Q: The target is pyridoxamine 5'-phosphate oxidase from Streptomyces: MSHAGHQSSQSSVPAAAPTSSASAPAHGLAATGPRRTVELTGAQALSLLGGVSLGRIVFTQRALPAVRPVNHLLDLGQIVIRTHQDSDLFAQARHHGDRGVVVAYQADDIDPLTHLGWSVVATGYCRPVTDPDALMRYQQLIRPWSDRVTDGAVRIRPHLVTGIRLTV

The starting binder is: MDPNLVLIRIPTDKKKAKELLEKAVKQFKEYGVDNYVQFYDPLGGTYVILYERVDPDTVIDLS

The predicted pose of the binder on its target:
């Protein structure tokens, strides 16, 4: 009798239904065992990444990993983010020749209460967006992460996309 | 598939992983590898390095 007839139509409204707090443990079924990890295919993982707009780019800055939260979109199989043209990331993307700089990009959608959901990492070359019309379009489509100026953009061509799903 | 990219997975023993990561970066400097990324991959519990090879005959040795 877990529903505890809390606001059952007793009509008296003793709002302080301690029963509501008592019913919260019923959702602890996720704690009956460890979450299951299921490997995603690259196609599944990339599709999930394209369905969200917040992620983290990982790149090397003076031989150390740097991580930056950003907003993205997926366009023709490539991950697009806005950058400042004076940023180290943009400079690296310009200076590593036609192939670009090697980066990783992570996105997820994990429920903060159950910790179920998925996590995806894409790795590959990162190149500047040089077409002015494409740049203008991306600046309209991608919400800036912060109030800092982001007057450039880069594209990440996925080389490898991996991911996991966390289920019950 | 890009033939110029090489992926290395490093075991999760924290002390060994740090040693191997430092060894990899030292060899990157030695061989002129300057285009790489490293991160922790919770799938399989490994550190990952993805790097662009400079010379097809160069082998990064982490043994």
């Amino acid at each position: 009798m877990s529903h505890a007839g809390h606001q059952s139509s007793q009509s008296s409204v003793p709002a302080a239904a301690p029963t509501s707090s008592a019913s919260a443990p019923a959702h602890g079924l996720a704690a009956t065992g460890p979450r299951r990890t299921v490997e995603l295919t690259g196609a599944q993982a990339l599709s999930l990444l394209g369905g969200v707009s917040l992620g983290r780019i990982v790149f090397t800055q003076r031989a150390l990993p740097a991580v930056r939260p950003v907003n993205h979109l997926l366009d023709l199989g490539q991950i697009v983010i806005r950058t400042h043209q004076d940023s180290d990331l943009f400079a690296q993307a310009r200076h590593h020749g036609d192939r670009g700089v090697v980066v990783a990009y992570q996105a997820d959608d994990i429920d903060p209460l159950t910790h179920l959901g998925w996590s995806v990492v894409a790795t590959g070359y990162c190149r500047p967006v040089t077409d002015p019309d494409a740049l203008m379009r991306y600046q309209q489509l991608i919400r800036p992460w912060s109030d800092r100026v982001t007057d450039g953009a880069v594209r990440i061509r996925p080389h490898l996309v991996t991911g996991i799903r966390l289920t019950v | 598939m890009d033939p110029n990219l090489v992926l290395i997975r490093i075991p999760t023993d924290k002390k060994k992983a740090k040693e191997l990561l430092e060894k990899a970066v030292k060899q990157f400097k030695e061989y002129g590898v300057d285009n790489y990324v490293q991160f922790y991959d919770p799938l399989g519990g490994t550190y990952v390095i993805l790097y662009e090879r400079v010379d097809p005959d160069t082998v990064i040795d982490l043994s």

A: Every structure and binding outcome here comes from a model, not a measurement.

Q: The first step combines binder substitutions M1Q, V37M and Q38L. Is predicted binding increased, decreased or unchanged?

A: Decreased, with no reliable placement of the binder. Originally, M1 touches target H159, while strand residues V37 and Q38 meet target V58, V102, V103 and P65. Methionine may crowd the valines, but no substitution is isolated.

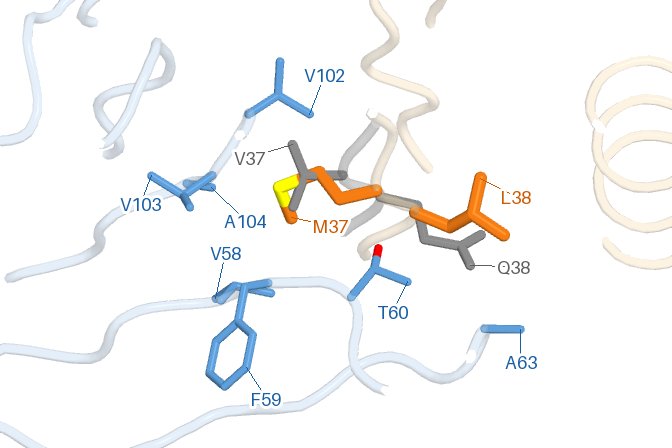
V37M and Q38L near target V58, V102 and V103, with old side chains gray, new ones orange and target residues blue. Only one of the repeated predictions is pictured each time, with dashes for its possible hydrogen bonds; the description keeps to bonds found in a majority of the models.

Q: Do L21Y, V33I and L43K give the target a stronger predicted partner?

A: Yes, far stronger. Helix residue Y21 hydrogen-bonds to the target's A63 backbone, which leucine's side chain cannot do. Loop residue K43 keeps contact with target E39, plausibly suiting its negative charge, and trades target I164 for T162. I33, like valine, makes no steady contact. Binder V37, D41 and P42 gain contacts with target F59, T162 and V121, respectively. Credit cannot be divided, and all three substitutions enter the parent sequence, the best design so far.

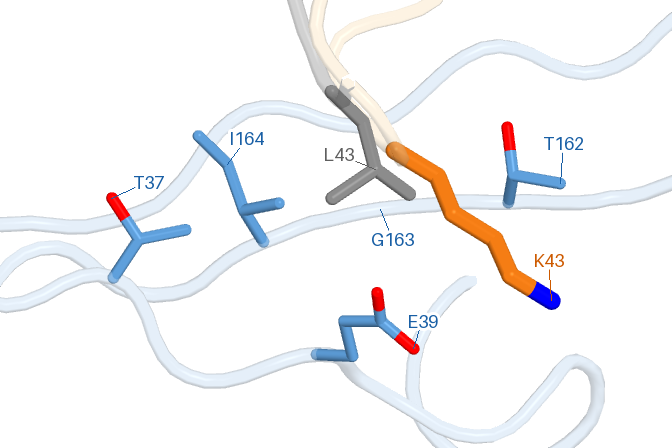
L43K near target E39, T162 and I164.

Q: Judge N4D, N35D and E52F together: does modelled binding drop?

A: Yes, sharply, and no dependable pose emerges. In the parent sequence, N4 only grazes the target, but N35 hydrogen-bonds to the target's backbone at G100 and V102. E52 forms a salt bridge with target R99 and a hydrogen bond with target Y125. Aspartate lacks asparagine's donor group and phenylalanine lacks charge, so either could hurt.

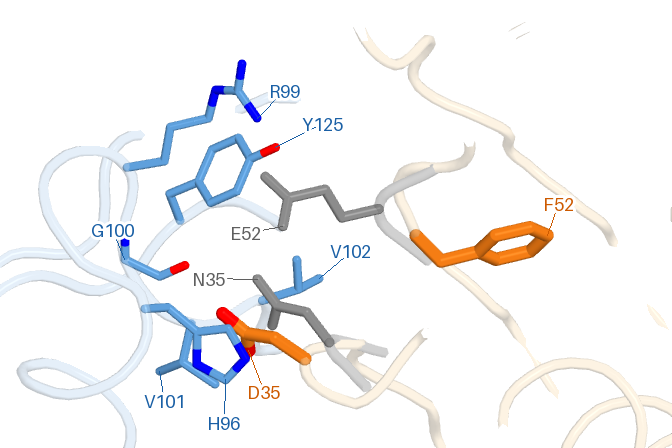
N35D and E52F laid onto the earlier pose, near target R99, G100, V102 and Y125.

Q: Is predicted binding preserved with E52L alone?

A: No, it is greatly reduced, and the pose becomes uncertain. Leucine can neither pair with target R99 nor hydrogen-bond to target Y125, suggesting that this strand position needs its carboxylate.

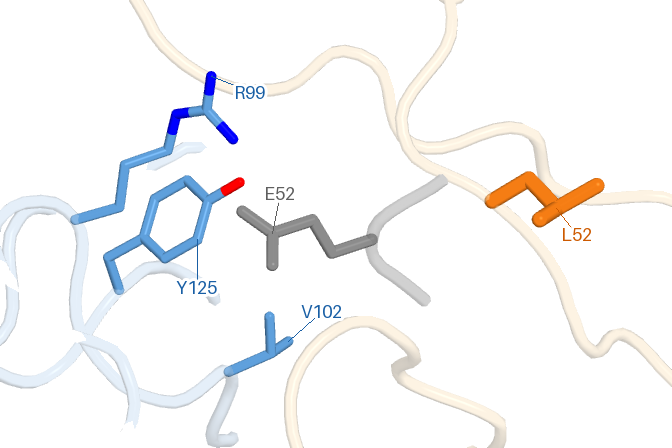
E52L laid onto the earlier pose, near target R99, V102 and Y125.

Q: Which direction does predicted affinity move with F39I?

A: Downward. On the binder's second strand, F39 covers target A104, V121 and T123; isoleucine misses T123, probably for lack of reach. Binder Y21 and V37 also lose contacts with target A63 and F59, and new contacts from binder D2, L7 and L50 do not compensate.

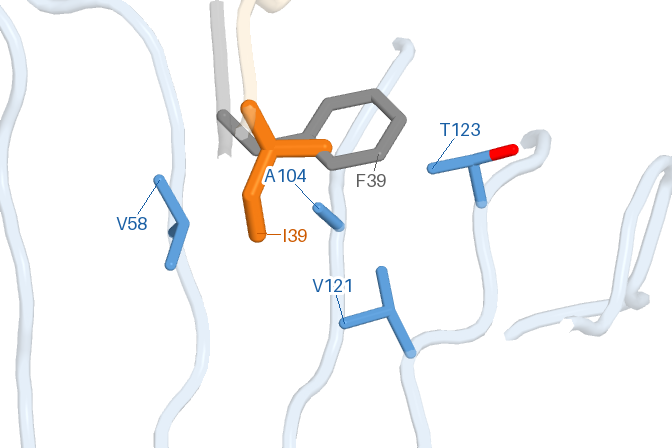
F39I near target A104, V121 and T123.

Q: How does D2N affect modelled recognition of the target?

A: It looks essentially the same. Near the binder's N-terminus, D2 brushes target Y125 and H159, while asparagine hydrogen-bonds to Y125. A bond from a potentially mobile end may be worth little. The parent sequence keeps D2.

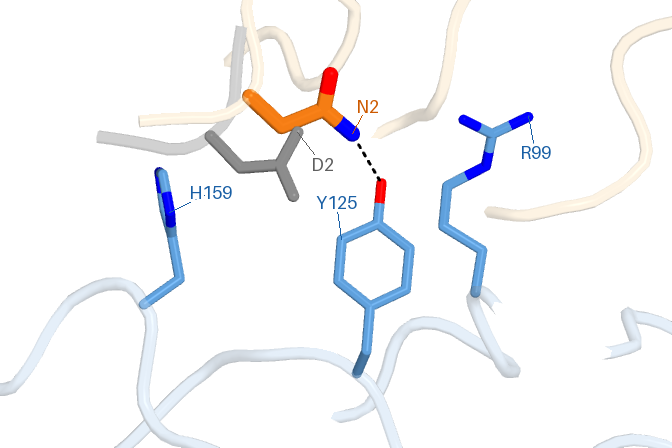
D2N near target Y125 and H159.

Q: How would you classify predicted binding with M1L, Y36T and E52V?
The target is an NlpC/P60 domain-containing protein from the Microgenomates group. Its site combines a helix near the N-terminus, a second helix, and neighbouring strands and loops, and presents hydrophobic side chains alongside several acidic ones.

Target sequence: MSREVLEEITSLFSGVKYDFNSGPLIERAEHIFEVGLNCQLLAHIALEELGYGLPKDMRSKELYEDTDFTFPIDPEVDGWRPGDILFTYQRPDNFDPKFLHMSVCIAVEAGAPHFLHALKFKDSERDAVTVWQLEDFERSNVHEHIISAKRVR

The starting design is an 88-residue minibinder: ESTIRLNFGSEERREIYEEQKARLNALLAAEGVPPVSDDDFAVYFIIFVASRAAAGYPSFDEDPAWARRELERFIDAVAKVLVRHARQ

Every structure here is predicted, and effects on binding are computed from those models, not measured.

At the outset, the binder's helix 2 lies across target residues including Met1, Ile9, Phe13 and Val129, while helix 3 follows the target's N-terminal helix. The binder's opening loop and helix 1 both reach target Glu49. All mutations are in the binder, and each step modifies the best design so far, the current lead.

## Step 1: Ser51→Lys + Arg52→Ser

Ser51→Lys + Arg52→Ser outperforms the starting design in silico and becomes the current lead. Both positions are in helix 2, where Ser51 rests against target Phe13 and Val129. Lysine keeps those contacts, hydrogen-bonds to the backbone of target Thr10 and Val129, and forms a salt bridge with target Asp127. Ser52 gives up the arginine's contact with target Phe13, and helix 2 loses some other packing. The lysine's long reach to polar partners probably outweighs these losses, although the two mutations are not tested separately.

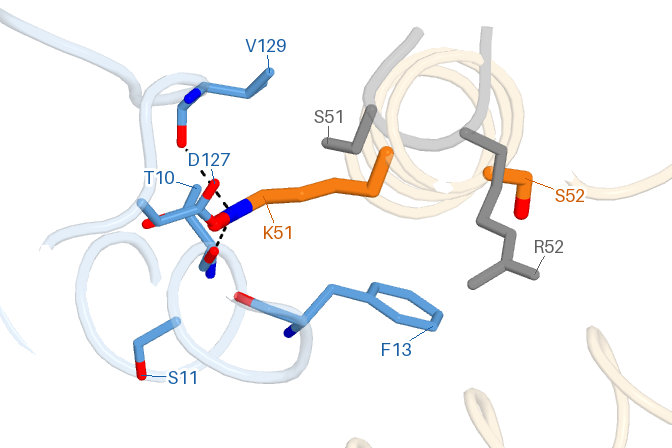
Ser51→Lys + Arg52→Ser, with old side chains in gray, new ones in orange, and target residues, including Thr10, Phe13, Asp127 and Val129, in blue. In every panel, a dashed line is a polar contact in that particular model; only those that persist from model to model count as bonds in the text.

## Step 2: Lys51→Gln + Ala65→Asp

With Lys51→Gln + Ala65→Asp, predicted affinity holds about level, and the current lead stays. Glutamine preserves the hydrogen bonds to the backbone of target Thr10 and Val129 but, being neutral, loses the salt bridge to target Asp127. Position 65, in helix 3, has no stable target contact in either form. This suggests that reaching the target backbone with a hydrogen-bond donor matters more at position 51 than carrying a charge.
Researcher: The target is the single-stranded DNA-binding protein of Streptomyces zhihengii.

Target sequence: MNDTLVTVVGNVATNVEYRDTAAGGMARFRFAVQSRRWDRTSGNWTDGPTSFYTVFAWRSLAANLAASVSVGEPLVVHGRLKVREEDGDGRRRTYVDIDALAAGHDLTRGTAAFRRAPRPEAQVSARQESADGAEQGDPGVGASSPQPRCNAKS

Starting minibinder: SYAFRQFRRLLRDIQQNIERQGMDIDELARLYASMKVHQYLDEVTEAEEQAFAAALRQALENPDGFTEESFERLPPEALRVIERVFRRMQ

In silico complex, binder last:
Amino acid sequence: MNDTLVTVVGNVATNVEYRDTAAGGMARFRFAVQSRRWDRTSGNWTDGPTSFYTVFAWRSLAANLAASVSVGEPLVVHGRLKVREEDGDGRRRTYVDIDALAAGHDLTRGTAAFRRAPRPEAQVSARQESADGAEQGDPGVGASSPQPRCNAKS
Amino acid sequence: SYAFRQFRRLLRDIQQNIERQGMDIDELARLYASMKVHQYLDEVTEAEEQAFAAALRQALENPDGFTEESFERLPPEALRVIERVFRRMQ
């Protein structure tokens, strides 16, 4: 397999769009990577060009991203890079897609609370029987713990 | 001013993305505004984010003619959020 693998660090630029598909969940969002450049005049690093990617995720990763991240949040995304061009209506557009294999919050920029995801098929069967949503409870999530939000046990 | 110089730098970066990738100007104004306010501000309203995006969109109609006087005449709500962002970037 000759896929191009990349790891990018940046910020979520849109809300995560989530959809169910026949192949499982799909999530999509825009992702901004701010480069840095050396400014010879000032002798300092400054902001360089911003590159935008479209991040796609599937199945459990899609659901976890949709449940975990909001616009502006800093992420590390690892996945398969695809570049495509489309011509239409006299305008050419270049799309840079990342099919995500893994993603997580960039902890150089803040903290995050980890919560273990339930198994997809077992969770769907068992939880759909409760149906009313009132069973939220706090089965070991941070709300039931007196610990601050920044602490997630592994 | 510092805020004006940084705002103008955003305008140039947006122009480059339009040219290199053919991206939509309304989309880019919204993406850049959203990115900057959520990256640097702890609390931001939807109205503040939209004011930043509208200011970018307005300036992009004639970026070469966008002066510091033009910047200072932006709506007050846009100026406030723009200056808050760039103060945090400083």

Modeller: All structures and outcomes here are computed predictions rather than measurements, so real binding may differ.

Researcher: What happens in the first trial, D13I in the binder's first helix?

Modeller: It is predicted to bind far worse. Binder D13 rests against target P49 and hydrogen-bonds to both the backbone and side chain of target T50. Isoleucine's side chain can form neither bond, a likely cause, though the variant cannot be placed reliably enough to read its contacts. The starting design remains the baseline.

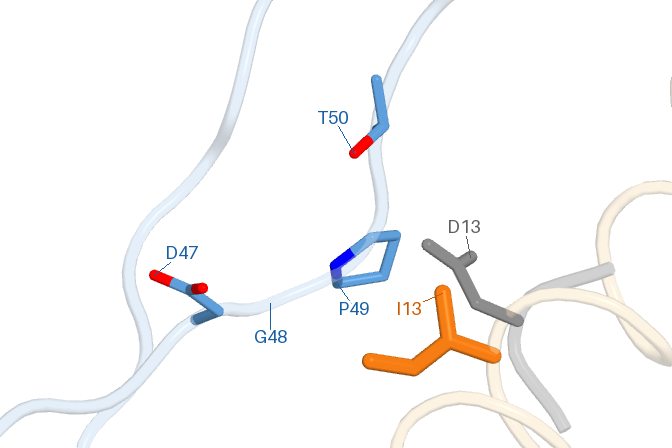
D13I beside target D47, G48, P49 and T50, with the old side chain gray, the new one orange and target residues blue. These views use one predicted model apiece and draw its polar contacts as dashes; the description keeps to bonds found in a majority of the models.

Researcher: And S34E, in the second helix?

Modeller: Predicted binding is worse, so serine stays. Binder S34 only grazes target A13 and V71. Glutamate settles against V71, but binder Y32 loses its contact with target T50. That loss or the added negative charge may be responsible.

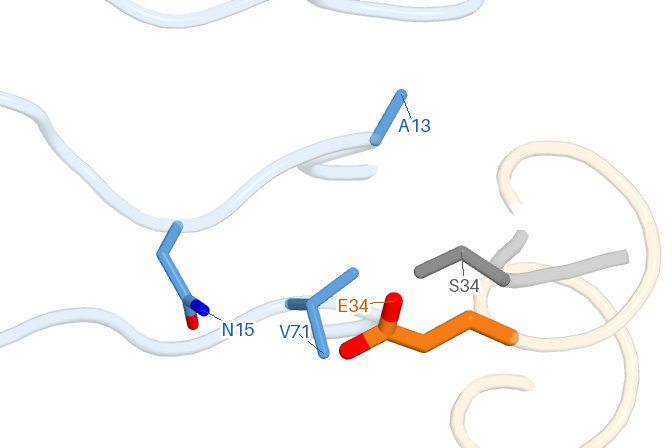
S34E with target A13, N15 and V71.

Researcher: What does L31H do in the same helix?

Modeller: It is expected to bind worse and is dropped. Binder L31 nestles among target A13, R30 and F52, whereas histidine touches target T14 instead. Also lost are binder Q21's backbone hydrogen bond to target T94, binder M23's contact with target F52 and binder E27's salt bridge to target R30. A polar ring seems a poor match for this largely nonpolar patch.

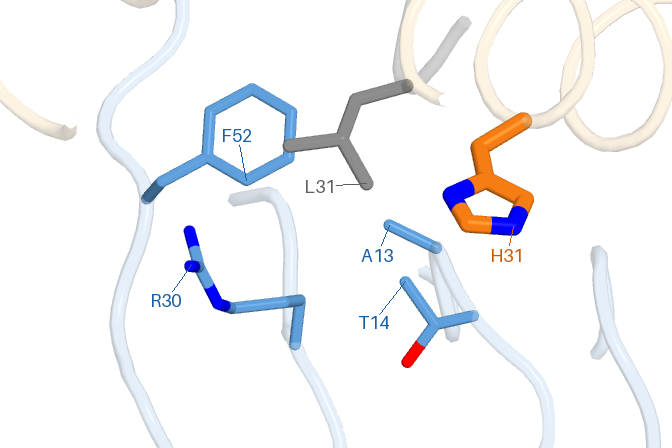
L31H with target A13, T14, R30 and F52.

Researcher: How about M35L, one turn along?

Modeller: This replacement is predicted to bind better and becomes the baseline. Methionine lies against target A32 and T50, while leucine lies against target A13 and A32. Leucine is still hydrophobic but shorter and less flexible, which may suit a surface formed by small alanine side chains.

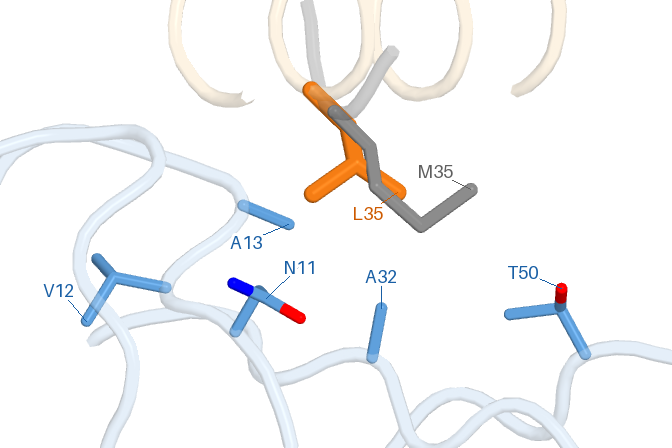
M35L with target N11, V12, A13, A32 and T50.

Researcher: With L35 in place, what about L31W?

++++++++++++++++++++

■ What this task involves ■
Output exactly the leading lines of the data, up to and including the line marked by "The predicted pose".

■ Completed exercise ■
Q: The target is pyridoxamine 5'-phosphate oxidase from Streptomyces: MSHAGHQSSQSSVPAAAPTSSASAPAHGLAATGPRRTVELTGAQALSLLGGVSLGRIVFTQRALPAVRPVNHLLDLGQIVIRTHQDSDLFAQARHHGDRGVVVAYQADDIDPLTHLGWSVVATGYCRPVTDPDALMRYQQLIRPWSDRVTDGAVRIRPHLVTGIRLTV

The starting binder is: MDPNLVLIRIPTDKKKAKELLEKAVKQFKEYGVDNYVQFYDPLGGTYVILYERVDPDTVIDLS

The predicted pose of the binder on its target:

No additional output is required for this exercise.